1. Stop obsessing about your job

You have one. Many people don’t. It will lead to bigger and better opportunities in its own time. Life is a marathon, not a 50-yard dash.

2. Stop comparing yourself to others

When you set other peoples’ lives up as the gold standard for your own, you set yourself up for disappointment. Tell your own story. Live your own life.

3. Stop obsessing about being single

Just because you haven’t gotten married, bought a house, or had a baby, you’re no less of an adult than anyone who has. (Re: stop comparing).

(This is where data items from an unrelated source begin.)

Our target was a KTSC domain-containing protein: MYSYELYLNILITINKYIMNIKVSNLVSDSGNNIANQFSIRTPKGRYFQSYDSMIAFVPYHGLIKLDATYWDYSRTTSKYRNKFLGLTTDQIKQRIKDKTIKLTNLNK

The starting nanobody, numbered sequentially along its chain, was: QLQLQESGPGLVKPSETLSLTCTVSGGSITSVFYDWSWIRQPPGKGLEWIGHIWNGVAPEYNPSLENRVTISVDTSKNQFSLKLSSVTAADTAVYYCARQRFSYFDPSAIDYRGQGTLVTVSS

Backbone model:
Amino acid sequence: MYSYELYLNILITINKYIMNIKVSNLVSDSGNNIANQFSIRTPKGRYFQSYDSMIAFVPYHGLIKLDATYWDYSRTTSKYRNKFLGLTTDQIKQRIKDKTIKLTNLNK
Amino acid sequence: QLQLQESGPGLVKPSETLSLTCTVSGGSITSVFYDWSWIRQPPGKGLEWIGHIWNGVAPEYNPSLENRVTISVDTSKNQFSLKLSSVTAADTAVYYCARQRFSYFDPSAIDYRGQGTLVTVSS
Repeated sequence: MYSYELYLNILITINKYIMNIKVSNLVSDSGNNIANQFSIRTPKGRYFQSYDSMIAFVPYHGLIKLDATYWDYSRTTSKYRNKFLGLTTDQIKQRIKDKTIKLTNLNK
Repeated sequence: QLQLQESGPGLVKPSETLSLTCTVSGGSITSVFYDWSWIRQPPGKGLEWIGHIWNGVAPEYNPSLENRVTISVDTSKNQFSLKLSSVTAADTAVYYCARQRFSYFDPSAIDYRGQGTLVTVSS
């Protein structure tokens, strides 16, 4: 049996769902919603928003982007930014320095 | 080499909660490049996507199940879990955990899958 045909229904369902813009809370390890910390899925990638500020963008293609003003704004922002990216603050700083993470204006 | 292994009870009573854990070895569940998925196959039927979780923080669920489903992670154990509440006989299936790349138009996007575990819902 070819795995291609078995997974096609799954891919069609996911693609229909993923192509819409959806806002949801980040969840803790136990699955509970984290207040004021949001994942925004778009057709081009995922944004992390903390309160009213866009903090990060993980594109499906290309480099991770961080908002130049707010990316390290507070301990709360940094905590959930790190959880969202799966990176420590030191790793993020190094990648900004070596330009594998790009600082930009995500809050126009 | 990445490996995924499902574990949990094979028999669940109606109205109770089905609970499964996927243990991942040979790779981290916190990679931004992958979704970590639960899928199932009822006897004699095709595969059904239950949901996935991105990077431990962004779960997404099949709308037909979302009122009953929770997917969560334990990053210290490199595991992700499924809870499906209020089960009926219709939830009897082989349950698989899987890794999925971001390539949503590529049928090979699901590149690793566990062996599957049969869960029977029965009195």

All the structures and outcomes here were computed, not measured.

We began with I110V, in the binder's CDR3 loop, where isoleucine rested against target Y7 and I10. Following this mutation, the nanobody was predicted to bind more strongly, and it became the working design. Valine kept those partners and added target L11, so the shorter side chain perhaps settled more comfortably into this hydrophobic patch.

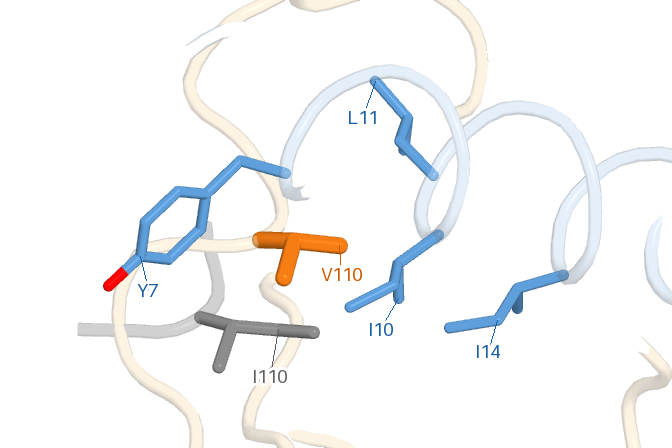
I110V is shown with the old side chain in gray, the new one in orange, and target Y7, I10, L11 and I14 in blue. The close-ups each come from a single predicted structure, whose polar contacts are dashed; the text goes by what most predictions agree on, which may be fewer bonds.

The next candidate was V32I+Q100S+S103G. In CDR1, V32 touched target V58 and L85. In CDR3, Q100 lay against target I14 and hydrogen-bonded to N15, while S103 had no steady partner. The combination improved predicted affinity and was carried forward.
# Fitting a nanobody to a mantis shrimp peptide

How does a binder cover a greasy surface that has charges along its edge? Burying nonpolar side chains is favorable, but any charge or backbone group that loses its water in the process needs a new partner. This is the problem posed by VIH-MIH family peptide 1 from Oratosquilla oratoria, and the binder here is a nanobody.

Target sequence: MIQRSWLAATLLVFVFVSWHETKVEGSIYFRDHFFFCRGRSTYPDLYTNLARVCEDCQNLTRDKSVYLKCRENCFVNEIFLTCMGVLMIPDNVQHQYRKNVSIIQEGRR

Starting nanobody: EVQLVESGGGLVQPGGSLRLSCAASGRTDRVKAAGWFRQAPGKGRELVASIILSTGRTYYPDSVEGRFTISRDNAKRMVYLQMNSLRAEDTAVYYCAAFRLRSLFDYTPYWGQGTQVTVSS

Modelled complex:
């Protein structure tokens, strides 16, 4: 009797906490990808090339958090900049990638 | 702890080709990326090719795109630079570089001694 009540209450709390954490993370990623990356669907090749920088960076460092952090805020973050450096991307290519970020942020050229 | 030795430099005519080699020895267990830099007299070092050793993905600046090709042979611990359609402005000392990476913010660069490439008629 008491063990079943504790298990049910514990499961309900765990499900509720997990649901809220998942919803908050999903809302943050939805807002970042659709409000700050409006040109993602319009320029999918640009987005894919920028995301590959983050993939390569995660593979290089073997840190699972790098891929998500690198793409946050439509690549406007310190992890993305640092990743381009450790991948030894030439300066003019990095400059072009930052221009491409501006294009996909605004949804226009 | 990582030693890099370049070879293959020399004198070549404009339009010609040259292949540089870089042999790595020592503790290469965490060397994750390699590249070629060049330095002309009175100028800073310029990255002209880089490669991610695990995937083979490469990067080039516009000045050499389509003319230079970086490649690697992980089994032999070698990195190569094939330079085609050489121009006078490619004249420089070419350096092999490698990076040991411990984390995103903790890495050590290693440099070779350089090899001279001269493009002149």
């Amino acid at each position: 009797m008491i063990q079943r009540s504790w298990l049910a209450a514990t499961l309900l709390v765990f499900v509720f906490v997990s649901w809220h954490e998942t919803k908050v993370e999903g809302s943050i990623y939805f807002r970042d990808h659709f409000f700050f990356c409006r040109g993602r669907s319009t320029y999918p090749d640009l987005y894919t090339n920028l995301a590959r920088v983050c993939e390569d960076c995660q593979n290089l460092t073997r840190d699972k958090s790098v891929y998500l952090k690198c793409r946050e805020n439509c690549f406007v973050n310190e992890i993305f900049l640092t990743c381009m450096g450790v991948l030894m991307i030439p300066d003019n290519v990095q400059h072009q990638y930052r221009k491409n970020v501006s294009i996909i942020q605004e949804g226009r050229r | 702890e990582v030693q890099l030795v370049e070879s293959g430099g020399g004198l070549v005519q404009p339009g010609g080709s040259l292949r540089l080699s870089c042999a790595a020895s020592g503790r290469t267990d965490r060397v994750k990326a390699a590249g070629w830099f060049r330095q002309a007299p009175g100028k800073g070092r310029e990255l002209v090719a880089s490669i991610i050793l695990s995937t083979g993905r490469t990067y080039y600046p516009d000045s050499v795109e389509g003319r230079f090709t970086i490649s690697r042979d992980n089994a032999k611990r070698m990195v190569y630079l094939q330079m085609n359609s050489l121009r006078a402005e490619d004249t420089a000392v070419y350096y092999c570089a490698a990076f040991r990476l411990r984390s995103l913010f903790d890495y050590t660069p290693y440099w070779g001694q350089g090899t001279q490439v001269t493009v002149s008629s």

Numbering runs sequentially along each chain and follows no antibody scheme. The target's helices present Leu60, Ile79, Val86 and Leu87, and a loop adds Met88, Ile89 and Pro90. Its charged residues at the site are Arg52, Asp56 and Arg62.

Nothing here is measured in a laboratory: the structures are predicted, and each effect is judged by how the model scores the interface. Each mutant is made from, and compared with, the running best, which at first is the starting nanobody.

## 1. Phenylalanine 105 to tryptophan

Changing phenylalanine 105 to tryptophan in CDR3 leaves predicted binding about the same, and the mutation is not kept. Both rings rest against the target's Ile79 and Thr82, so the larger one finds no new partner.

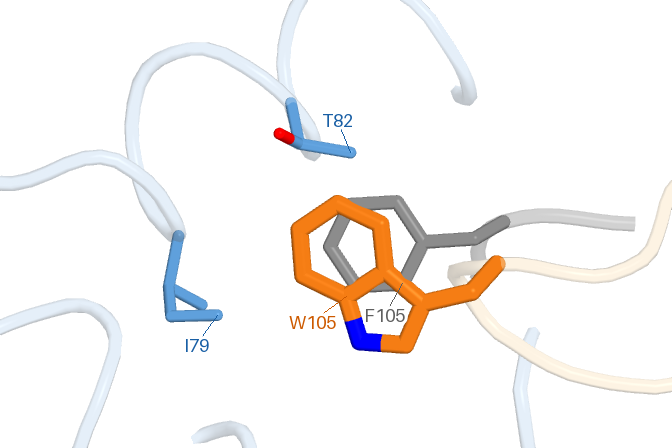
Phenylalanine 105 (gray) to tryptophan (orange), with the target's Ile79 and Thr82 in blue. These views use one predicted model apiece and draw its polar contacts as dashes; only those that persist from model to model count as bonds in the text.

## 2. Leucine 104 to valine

4. Stop thinking of your heart as broken

Your heart may be bruised, but it beats, and it feels, and it remembers how to love, if you’ll let it. You’ve been hurt, yes—badly. So have a lot of other people. Your heart is whole, beautiful, and full of love. Your love is a gift; give it where you know it will be treasured.

Before you offer your heart to someone, check to see if he’s holding out his hand, ready to take it. If he’s not, it doesn’t mean you’re unworthy; it just means he’s not ready to hold something that precious and cherish it the way it deserves to be cherished. Don’t stand there thinking one day he’ll decide to hold out his hand and take it. When and if he’s ready, he will come to you and ask you to share it with him. If he never does, someone else will, because you’re worth it. Your heart is a one-of-a-kind, limitted edition jewel. It deserves to be treated as such.

5. At least once a day, tell yourself that you’re a strong, confident, woman of substance, comfortable with who you are, just as you are

Tell yourself this as many times as you need to until you believe it, and even when you do believe it.

Question

Do you make birthday resolutions? What have you resolved to do this year?